Generally, yes, but it's really dependent on if someone annoys me on the streets. Rarely does this happen, if I do get a reaction, it is generally positive or just a passing note. So yeah, usually going out and taking photos is therapeutic. On the other hand, editing and processing I find very tedious, sometimes disappointing (the photo I was excited about maybe didn't turn out how I thought). It is not fun for me, but after putting in that effort, and viewing nice prints or scans, I have greater appreciation and do find that somewhat therapeutic. I would be a lost soul without photography.
 
vpwphoto: Mid-life crisis when you wonder about the meaning of life and if anything has value after all. Try a good read of Ecclesiastes.

Another thing that helps is to give away your photography. By that I mean, print out some of the work you like, frame it and gift it friends and families. The appreciation and thanks you will get will kick you up to a higher level. And when you visit their homes and see your work on their walls, you will have a sense of immortality. Just like when you think about your kids. Good luck.

I did this sort of a few years ago... I (ebayed) some fine stuff with No Reserve to "get it out there"
I actually said "this a a very fine print, I am not 'discovered', own this piece of legitimate art, and who knows what your heirs will think about what you bought on a whim today"

I also used to travel a lot for Monsanto.. I shot a wonderful landscape in Minnesotta, I took a photo of the nearest mailbox, made a note of the road and zip code and sent it to the farmer a year later with my compliments.
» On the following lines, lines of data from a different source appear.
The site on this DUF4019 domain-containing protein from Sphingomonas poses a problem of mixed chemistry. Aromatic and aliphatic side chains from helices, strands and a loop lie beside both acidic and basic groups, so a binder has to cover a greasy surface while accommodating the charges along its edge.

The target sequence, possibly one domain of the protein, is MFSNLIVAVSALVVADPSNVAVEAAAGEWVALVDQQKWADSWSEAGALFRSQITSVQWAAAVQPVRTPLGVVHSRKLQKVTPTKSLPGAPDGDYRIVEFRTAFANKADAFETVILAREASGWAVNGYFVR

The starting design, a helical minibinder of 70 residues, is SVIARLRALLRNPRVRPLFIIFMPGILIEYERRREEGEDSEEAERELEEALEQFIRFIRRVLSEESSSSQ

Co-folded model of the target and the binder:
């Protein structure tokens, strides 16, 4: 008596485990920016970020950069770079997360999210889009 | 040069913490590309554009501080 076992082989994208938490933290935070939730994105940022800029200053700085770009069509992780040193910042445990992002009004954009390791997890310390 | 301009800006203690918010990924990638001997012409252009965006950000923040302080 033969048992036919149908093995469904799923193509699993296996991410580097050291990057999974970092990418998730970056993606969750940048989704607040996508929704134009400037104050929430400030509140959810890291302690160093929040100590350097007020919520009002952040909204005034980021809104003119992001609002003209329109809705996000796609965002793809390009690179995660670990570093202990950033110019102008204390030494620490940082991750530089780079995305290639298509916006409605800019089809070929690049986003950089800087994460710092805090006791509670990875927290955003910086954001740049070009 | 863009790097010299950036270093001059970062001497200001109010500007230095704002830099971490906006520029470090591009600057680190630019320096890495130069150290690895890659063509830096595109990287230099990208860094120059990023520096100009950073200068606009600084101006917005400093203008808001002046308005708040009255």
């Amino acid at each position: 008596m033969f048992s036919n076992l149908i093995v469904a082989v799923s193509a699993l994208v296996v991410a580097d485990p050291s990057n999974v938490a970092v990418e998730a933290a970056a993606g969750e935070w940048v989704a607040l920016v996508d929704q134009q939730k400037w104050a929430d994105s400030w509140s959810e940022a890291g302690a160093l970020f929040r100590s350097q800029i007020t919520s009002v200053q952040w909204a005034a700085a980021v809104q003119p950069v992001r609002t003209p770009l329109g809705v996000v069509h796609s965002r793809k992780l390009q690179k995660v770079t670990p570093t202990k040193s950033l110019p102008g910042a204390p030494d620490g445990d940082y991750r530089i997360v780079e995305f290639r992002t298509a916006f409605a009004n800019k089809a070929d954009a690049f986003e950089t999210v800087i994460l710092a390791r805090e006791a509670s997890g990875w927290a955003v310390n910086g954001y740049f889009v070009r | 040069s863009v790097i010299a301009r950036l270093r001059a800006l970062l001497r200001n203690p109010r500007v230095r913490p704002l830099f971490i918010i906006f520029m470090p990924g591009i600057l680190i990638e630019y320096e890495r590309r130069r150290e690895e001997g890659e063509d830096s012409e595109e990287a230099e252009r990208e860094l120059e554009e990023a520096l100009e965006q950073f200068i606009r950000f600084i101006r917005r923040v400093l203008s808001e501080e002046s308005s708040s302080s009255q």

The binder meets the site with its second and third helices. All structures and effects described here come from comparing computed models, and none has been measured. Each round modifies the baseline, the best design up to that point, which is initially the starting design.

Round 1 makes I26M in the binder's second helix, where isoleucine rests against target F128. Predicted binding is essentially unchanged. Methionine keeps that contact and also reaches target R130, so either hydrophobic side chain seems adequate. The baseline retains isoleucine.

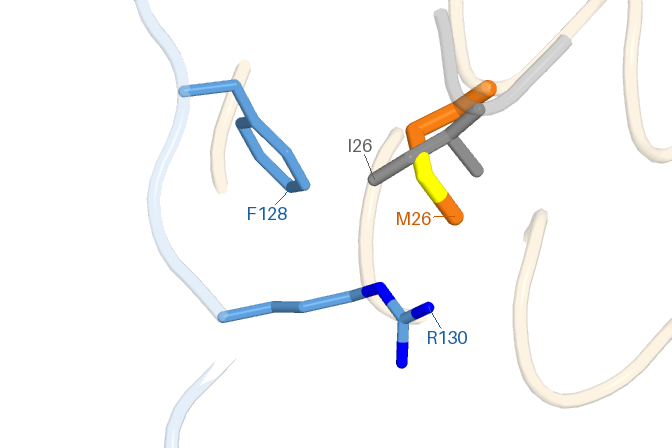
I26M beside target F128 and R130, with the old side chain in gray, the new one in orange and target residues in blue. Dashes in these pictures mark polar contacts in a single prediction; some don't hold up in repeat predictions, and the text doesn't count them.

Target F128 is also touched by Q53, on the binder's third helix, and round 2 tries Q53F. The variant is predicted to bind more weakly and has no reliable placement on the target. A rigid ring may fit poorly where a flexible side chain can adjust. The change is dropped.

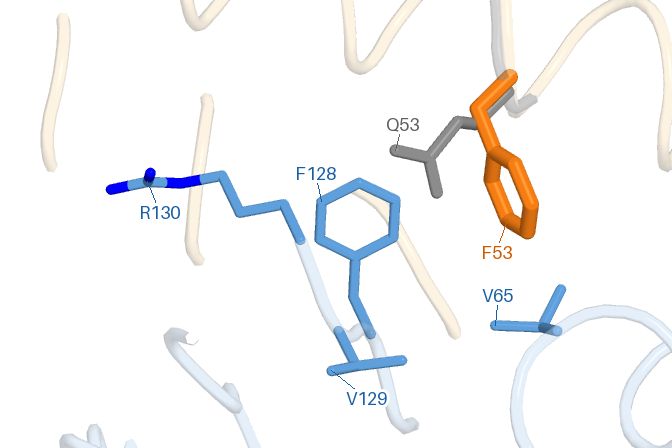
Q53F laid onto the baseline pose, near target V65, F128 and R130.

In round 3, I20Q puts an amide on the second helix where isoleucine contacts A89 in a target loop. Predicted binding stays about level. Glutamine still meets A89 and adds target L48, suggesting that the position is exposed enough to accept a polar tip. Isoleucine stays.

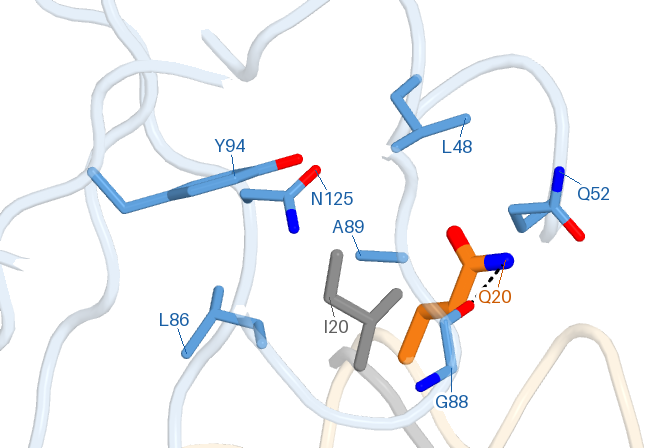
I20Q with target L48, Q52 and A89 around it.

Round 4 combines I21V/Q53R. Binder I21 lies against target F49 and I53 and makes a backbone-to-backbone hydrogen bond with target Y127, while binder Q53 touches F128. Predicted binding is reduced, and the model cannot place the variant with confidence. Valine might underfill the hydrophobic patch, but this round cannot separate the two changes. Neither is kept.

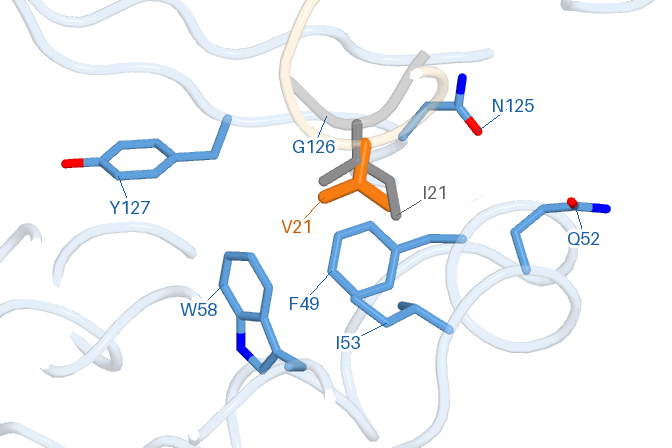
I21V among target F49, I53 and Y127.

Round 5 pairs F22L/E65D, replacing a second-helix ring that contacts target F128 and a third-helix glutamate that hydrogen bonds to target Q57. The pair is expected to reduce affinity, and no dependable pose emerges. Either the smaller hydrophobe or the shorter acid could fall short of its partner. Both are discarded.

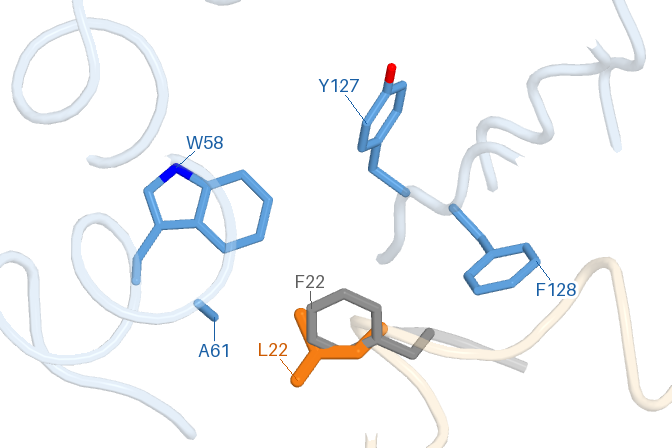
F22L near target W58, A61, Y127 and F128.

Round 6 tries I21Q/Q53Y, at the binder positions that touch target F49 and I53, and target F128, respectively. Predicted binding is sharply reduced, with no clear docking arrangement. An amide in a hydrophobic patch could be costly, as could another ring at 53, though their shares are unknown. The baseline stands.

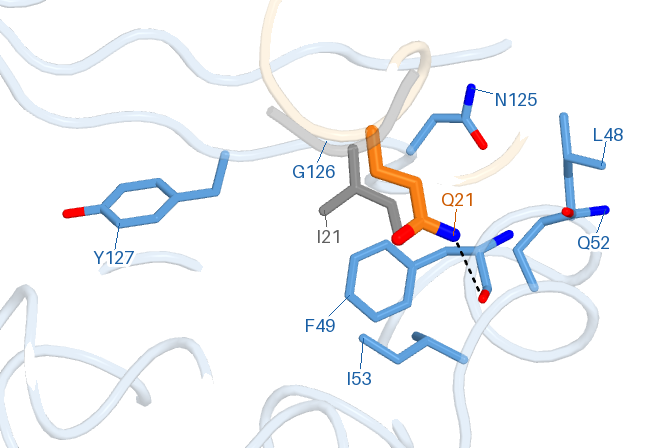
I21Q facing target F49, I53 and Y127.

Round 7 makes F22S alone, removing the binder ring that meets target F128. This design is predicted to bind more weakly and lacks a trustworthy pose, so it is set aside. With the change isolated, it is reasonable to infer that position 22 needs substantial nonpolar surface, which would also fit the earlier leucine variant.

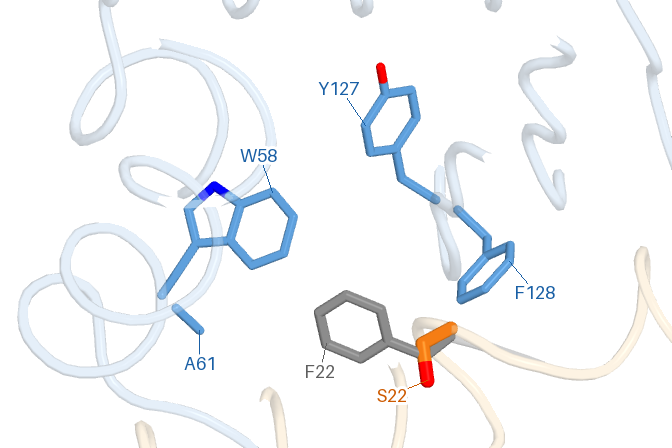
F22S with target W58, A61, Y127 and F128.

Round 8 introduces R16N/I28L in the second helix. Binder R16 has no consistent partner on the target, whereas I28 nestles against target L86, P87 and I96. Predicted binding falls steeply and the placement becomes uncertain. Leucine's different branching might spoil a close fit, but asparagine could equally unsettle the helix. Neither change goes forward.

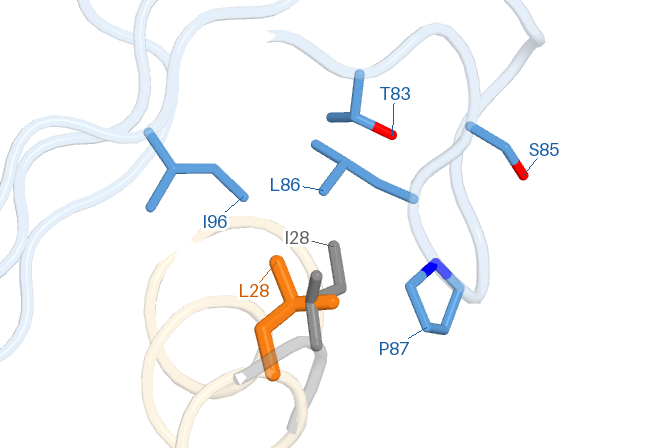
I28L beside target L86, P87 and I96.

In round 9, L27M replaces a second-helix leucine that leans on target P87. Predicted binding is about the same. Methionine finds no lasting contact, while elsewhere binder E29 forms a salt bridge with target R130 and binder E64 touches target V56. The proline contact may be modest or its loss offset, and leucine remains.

That was fun. Who knows what he/she did with it.
 
Sort of. Photography itself is not particularly relaxing for me. Going for a walk, for the sake of the exercise, is not relaxing at all. But when I combine the two I get in a few hours of ambling along, taking the time to look at stuff, stopping to admire the view, shooting off a few frames. The companionship, and the pizza and beer at the end of it is definitely relaxing.
 
I really enjoy taking pictures, procesing, even calibrating film to know what is needed to get the results I am hoping for.

Then the journey to make prints. I like it as well. Mixing the chems, slecting, the neg, proofing, work print, final print, either in b&w or color with my roller processor, or just mouting slides after a n e-6 run.

Then how to present it. Mount, matte, frame , or into protfolio, or mail away to whoever. Or just into a box to review whenever in the future.

The challenge for me right now is being short on time to indulge my hobby.

I am diligently saving and investing to bail on the rat race and retire early, when hopefully photogrpahy will find a large place in my retirement time.
 
=vpwphoto;1452178 I shot a wonderful landscape in Minnesotta, I took a photo of the nearest mailbox, made a note of the road and zip code and sent it to the farmer a year later with my compliments. That was fun. Who knows what he/she did with it.

That's a great act. Even better he didn't get back to you. Pure charity with no "thanks" back at you.